• **AVAILABLE RECORDS**:
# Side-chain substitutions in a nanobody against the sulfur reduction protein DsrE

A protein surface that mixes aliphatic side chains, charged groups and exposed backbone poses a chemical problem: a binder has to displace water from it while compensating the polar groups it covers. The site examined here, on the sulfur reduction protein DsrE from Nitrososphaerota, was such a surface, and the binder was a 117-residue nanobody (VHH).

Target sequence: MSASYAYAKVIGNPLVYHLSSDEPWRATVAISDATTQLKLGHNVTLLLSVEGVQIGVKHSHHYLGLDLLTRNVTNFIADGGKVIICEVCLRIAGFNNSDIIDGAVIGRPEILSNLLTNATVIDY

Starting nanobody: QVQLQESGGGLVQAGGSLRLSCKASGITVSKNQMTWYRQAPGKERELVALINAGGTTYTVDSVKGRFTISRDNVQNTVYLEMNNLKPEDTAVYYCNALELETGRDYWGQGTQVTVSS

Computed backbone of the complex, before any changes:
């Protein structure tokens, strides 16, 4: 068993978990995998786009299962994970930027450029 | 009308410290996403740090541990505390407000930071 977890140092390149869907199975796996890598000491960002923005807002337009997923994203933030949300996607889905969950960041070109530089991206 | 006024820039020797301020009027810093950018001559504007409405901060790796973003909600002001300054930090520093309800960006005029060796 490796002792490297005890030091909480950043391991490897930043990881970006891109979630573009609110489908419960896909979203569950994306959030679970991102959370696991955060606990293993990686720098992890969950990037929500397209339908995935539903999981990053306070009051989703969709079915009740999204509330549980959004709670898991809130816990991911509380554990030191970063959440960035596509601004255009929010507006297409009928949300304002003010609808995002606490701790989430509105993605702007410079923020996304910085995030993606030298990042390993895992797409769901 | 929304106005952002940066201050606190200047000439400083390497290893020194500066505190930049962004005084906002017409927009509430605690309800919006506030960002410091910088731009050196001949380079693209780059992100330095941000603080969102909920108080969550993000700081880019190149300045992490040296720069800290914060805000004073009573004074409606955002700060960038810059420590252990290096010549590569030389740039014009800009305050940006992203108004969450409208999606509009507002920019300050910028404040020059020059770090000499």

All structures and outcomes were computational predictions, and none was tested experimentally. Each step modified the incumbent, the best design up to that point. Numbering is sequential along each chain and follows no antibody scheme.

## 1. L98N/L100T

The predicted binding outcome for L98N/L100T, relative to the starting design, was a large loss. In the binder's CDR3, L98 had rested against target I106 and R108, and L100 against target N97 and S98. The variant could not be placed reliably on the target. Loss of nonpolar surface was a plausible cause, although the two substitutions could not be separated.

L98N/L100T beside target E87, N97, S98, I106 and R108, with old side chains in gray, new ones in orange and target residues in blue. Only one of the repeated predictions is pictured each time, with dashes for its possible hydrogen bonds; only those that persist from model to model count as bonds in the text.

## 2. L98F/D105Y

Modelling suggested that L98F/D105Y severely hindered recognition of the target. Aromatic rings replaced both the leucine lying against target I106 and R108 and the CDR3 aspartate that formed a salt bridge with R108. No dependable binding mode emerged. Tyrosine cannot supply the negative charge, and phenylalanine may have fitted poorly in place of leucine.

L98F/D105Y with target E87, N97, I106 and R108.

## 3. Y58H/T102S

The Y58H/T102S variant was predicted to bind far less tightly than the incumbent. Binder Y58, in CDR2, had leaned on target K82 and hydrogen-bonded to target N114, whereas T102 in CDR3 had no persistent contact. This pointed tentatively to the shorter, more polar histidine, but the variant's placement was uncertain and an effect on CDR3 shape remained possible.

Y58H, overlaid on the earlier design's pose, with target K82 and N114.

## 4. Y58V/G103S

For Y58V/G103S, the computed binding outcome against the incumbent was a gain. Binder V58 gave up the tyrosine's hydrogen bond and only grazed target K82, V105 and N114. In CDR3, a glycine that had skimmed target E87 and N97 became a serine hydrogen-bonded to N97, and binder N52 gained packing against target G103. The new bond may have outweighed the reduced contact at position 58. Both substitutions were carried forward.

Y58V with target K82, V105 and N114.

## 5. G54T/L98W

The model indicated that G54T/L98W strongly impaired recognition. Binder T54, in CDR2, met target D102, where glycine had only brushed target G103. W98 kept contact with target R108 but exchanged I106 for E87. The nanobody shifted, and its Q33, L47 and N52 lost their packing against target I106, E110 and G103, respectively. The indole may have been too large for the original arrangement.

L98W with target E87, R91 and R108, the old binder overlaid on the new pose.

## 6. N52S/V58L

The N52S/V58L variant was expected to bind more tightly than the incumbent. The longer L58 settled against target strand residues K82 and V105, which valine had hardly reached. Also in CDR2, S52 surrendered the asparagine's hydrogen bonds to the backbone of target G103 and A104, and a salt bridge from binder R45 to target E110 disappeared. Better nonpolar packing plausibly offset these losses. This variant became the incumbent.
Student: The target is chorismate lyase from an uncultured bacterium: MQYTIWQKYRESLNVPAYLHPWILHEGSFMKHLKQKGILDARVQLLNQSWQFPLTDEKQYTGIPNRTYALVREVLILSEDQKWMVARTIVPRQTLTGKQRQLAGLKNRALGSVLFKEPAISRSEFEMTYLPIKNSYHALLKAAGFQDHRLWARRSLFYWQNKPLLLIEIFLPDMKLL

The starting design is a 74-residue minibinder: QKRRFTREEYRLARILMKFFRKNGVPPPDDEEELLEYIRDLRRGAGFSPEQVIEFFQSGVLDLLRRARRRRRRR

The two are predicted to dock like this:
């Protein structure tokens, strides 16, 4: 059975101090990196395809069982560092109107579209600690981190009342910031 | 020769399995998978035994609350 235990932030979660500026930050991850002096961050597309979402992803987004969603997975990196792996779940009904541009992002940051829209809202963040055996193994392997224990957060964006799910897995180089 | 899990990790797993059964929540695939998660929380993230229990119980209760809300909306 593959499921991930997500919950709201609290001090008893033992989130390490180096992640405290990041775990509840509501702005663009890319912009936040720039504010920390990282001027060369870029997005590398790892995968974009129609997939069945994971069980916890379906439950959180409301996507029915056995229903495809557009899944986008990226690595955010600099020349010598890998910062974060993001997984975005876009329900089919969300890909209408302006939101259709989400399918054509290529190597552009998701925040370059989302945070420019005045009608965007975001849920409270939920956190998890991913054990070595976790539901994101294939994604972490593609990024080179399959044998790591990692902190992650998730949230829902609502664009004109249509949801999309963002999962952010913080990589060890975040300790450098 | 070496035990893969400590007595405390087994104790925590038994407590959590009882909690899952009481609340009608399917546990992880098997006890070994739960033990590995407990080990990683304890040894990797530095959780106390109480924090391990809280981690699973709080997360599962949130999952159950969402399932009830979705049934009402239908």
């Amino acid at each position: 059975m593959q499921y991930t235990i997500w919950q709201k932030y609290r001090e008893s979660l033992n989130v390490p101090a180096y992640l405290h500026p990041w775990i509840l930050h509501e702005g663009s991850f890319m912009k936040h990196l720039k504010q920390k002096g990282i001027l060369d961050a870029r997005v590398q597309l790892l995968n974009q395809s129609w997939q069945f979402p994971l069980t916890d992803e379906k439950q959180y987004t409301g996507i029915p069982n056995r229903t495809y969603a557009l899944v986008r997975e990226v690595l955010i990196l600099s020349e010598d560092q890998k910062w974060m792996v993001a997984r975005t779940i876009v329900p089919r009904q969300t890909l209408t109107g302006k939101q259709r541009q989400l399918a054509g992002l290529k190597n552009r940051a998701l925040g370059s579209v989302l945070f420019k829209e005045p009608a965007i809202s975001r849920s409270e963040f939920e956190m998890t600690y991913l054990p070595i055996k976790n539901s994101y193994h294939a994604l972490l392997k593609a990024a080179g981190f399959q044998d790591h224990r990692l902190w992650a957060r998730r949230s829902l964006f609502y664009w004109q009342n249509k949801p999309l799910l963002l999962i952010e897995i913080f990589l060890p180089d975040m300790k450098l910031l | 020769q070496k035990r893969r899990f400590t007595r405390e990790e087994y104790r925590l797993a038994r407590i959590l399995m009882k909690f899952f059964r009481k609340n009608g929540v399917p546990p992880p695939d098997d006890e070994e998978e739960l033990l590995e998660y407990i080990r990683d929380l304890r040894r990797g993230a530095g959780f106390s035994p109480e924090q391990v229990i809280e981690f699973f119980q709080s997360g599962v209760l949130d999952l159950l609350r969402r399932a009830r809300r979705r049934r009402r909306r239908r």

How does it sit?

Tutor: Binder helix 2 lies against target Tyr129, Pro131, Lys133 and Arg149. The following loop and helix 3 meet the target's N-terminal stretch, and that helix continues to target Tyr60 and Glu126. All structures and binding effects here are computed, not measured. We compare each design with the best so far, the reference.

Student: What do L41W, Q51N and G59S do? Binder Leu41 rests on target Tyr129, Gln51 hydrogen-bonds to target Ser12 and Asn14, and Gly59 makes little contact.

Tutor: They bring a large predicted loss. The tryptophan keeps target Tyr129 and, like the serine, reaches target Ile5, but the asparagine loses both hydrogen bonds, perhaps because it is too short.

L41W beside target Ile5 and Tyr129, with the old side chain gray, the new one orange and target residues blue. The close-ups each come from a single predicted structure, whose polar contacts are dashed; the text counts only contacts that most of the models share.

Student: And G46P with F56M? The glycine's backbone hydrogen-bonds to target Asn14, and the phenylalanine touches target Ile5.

• **PROBLEM DETAILS**: Bring together all lines from the listing that contain the word "tightly".

• **ANSWER SPACE**:
The Y58H/T102S variant was predicted to bind far less tightly than the incumbent. Binder Y58, in CDR2, had leaned on target K82 and hydrogen-bonded to target N114, whereas T102 in CDR3 had no persistent contact. This pointed tentatively to the shorter, more polar histidine, but the variant's placement was uncertain and an effect on CDR3 shape remained possible.
The N52S/V58L variant was expected to bind more tightly than the incumbent. The longer L58 settled against target strand residues K82 and V105, which valine had hardly reached. Also in CDR2, S52 surrendered the asparagine's hydrogen bonds to the backbone of target G103 and A104, and a salt bridge from binder R45 to target E110 disappeared. Better nonpolar packing plausibly offset these losses. This variant became the incumbent.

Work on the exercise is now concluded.